DiamondCorp Botswana Drilling Unearths Encouraging Results

DiamondCorp (LON:DCP) this morning revealed that the J-05 kimberlite in Botswana shows similar characteristics to the diamond bearing volcanic rock at the nearby Jwaneng mine.
The discovery comes after the company sank five boreholes into the target area that intersected what the company termed “coherent kimberlite” at vertical depths of up to 218 metres.
Samples are now being shipped to Canada for analysis, while drilling will continue on J-05 to confirm the size of the DiamondCorp kimberlite.
At around two hectares, J-05 is on a similar scale to the company’s Lace mine diamond mine in South Africa.
However management will hope the grade and carat has more in common with Jwaneng, which is just 9 kilometres away.
The Debswana-owned operation is the richest diamond mine in the world on a revenue per tonne basis and produces up to 25 per cent of De Beers’ global production.

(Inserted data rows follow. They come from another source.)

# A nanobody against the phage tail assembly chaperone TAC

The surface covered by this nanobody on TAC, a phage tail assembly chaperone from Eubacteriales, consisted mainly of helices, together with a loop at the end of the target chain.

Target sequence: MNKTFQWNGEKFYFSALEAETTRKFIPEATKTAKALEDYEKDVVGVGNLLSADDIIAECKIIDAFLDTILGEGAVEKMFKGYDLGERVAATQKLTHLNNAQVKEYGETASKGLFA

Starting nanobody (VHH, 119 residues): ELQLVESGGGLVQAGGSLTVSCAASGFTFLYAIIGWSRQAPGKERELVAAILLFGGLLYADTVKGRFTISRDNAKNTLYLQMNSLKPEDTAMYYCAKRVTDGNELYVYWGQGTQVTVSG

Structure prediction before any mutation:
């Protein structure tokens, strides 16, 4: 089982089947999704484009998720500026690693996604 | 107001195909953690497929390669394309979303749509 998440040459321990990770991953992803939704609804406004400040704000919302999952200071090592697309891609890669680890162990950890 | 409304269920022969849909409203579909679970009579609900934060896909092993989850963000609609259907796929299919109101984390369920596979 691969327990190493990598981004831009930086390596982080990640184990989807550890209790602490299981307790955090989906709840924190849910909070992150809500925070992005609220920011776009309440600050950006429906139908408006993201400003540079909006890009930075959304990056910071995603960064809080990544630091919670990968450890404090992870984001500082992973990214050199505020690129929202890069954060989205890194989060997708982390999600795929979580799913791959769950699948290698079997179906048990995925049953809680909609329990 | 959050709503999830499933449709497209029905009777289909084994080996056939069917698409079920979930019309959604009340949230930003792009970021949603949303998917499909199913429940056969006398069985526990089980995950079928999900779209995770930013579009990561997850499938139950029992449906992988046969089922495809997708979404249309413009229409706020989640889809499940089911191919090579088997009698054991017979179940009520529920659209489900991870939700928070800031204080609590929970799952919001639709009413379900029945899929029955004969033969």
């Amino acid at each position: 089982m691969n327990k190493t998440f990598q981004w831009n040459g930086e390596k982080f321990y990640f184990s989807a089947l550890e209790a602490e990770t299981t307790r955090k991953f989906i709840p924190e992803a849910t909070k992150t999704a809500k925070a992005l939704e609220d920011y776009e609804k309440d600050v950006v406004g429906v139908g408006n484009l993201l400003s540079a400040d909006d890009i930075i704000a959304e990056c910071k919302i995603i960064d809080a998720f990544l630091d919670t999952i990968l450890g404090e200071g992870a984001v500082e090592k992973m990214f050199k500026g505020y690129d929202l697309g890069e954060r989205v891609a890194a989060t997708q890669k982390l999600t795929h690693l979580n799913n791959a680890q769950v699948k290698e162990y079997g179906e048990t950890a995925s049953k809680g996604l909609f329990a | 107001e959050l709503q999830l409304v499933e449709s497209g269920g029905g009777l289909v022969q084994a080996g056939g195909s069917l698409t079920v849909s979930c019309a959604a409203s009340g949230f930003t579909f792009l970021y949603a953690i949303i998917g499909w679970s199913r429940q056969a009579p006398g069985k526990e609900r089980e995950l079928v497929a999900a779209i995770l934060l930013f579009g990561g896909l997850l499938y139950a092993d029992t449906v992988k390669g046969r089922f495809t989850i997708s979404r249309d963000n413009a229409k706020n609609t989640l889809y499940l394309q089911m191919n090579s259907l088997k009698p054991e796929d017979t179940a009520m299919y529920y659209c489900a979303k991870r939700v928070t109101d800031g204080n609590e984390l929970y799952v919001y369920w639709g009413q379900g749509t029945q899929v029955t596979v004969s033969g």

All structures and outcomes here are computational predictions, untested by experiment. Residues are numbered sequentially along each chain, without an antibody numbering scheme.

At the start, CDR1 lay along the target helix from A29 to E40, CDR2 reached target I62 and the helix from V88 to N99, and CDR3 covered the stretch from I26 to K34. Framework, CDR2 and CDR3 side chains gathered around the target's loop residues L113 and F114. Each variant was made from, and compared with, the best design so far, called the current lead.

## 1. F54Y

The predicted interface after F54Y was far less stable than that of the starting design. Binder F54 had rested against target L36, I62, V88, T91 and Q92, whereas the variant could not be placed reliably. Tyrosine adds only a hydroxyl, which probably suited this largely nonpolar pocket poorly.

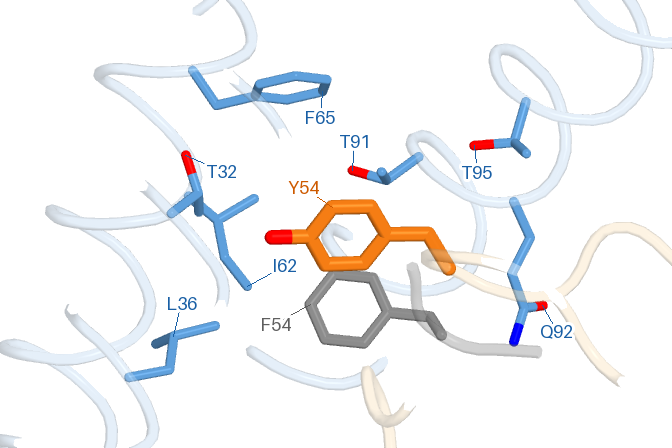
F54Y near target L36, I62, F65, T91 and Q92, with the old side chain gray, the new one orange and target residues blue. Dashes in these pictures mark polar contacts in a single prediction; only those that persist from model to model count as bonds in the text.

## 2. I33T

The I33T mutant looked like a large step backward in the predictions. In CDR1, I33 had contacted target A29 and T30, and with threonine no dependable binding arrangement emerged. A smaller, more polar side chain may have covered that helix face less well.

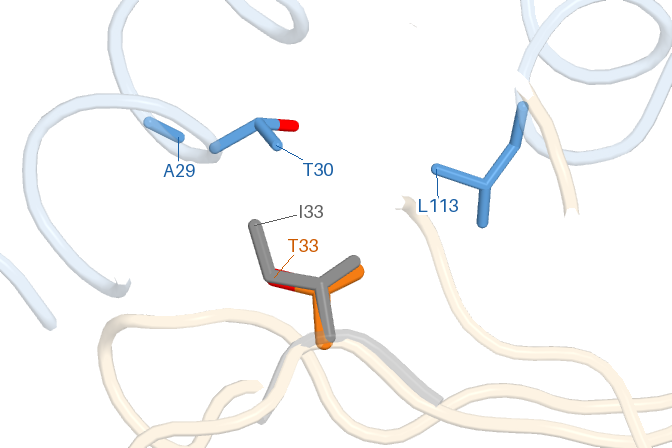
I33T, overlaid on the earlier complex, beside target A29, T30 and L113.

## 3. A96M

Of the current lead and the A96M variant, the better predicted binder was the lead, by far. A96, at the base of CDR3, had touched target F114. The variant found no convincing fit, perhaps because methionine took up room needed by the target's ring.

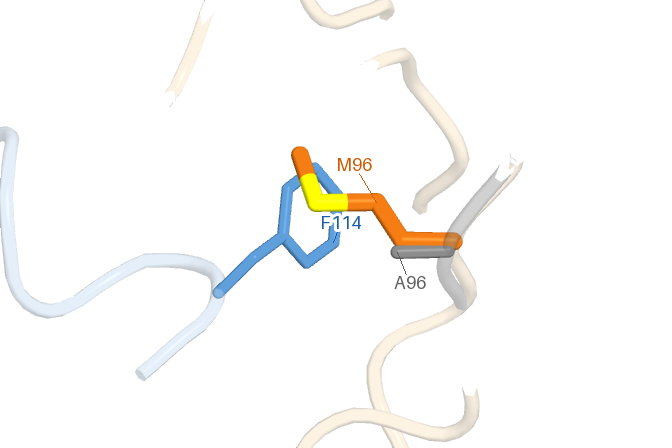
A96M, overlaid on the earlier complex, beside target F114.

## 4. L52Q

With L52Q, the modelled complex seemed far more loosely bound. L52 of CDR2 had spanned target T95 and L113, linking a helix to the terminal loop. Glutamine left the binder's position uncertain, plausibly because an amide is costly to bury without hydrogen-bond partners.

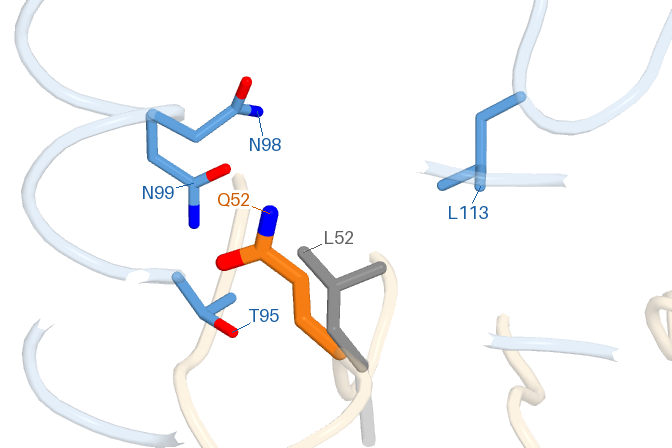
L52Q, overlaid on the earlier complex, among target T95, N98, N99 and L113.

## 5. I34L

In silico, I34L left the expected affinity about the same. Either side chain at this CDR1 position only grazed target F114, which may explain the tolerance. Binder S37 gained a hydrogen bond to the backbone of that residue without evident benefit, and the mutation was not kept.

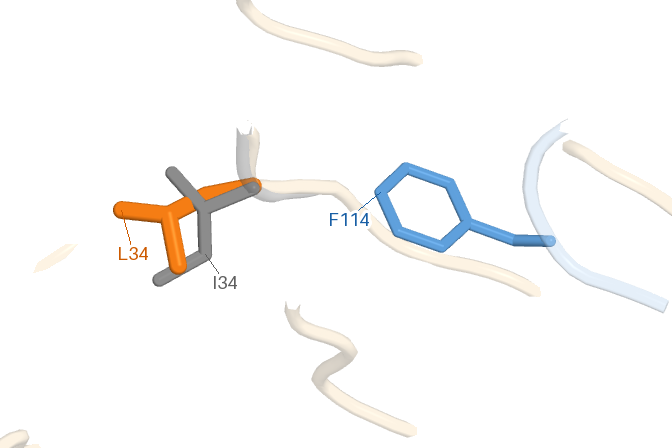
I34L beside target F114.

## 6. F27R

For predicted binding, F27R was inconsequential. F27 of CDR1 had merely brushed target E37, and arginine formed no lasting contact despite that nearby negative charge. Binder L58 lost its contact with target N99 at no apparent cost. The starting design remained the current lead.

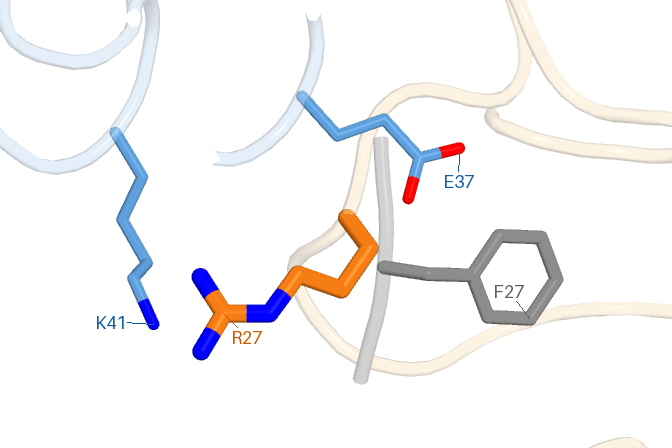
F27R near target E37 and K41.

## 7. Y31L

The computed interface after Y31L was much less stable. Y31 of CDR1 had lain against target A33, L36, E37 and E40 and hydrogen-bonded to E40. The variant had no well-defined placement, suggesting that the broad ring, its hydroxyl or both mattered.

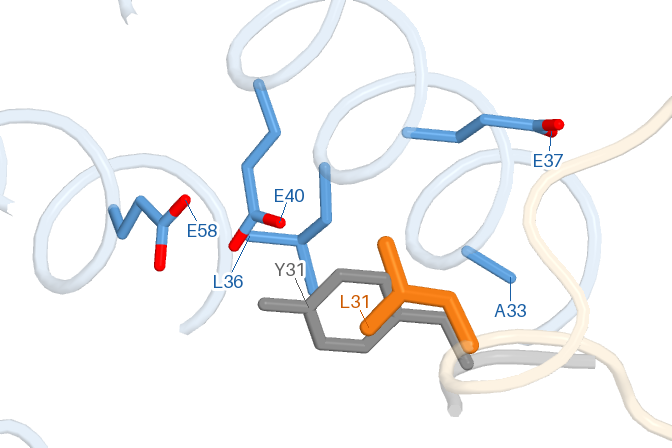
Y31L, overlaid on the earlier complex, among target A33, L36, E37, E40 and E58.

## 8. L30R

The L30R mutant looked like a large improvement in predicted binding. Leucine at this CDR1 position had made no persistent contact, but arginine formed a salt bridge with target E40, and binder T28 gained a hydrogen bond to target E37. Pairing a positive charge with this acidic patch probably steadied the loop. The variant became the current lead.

And Jwaneng’s grade and carat are five to ten times richer on a revenue per tonne basis than DiamonCorp’s Lace project.
Managing director Paul Loudon said: ‘We are pleased that J-05 is emerging as a kimberlite with the right geological features and potential to carry economic diamond grades.
‘We look forward to updating the market with results from the microdiamond analysis in about eight weeks time.’
The Botswana area was acquired via the ‘use it or lose it’ laws and DiamondCorp earn a 77.5 per cent share once it completes a definitive feasibility study on at least one of the kimberlites over a period of five years.
Of the five targets, the three most prospective were surveyed with ground gravity and magnetics last year.
However the company’s main focus currently is Lace, which was first mined early in the 20th century.
The Lace pipe has been drilled by the company to a depth of some 855 metres, with indications that there are 35 million tonnes of untapped kimberlite between the current 240 metre base level and 855 metres.
Around 500,000 carats are expected to extracted annually once Lace is fully up and running and this should produce a mine life of around 25 years.
During 2011 Loudon says the company will be mining at 13,000 tonnes per month while setting up the sub-level caving underground mine plan and refurbishing the existing vertical shaft, which will be used for hoisting and allow the decline to be used for men, materials and ventilation.
‘By the Q1 next year we will have accessed our resource at the 240-metre level. We will need to raise money in 2011 to bring production up to full scale of 1.2 million tonnes per annum by the end of 2011,’ Loudon said recently.
House broker Cenkos calculates that Lace would generate cash-flows of £3 million from 2012, rising to approximately £15 million from 2015 - assuming annual production of 230,000 carats from 2012 and 400,000 carats by 2015.